Int J Pediatr Otorhinolaryngol

Northwell Health, 2000 Marcus Avenue, North New Hyde Park, NY, USA; Cohen Children's Medical Center, Division of Pediatric Otolaryngology, New Hyde Park, NY, USA.

Published: October 2024

AI Article Synopsis

  • Flexible bronchoscopy in pediatric patients is a common diagnostic procedure, typically performed under general anesthesia, but this study explores the use of it while the child is awake, which is less documented.
  • The research involved 11 pediatric patients, mostly male, with various reasons for the procedure, including foreign body suspicion and chronic cough, showing a moderate success rate of about 1.72 attempts before successful visualization of the airways.
  • The study noted minimal complications, with only one patient experiencing gagging, and emphasized the potential of awake bronchoscopy as a viable option for assessing respiratory issues in children, while cautioning about the risks associated with anesthesia.

Article Abstract

Introduction: Flexible bronchoscopy under anesthesia is a mainstay diagnostic tool for evaluating respiratory disorders in pediatric patients. While flexible bronchoscopy is generally regarded as a safe procedure with low risk for major complications, it does entail additional risks associated with the use of general anesthesia. The use of diagnostic awake flexible bronchoscopy in children is not well documented in current literature.

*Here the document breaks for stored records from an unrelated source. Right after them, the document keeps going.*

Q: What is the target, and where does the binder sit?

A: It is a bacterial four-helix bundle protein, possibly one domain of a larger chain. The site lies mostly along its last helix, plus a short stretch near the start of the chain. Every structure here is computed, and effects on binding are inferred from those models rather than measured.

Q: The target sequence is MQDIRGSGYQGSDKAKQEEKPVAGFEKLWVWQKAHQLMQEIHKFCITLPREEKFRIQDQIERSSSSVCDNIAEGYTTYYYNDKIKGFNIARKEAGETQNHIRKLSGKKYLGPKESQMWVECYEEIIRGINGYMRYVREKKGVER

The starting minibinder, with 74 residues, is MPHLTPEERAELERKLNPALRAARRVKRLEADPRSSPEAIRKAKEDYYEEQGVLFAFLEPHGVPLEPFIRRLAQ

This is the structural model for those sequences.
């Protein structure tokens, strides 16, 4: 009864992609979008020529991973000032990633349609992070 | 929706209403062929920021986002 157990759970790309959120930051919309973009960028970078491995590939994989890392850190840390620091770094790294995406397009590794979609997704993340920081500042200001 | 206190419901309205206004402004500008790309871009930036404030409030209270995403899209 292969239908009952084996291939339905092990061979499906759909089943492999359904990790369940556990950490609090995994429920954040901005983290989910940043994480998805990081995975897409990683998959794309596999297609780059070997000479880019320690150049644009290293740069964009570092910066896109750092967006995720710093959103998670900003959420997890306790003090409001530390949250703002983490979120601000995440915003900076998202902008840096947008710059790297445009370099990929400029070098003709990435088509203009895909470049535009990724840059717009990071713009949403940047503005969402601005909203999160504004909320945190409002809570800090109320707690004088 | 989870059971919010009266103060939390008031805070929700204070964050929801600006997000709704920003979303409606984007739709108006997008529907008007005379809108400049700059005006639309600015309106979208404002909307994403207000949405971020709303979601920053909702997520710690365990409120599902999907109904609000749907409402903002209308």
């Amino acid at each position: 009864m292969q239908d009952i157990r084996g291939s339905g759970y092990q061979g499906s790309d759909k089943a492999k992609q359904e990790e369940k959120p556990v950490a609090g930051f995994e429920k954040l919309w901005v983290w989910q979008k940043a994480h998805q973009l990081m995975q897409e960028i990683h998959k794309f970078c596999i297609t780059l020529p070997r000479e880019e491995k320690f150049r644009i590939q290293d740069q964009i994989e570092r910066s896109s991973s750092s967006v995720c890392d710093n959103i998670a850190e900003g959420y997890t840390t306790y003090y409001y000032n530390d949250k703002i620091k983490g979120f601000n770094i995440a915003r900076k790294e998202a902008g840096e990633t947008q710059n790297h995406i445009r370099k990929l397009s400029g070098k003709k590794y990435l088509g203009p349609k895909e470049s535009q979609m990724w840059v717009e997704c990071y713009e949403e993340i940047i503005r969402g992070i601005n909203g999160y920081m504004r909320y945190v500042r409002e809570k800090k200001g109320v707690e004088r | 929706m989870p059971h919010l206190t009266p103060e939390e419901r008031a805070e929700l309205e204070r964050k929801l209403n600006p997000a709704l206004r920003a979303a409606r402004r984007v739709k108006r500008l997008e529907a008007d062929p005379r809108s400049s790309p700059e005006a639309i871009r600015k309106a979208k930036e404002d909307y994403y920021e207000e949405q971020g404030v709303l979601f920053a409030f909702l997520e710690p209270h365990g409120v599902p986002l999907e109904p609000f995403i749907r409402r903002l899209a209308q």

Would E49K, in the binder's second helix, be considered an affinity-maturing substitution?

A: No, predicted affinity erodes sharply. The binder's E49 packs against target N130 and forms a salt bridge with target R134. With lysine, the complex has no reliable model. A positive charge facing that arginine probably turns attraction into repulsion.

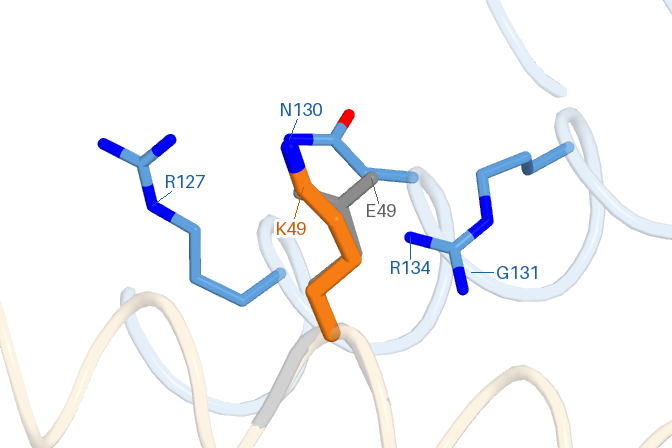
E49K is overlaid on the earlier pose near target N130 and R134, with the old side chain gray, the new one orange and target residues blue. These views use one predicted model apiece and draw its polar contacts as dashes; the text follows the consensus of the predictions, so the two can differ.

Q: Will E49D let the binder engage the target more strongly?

Objectives: The objective of this case series is to investigate the feasibility and potential utility of awake flexible bronchoscopy in pediatric patients and to highlight important precautions and complications.

Methods: This was a consecutive case series of patients who underwent an awake flexible bronchoscopy over a two year period at a tertiary children's hospital. Data collection included demographics, indications, number of attempts, scope findings, and complications. Successful attempts of flexible bronchoscopy were defined by visualization of the trachea and mainstem bronchi while failed attempts include if the scope entered the esophagus or if cough, vocal fold adduction, or movement prevented the scope from entering the trachea.

Results: 11 patients were involved in this study (mean age 20 months, age range 0d to 5y 1m, 72 % male). Common indications for bronchoscopy were suspicion of foreign body (5, 45.4 %), chronic cough (4, 36.4 %), and stridor (4, 36.4 %). The mean number of attempts until successful was 1.72 (range 1-3). One patient experienced a 30-s episode of gagging with mucinous emesis. There were no other complications. One patient ultimately underwent another flexible bronchoscopy under general anesthesia to confirm the findings and to evaluate the tertiary bronchioles and another patient underwent a surgical resection of an oral mass under general anesthesia after awake flexible bronchoscopy.

Discussion: Awake flexible bronchoscopy was well tolerated in this study and could serve as a useful diagnostic tool without necessitating anesthetic. However, further study is needed to compare awake flexible bronchoscopy with flexible bronchoscopy under general anesthesia. Additionally, the patients selected for this study were limited to those with minimal risk, such as patients without cardiac disease. Limitations of this technique include suboptimal visualization of subglottic region and limited diagnostic utility for sleep related airway pathologies and cases where therapeutic intervention is needed.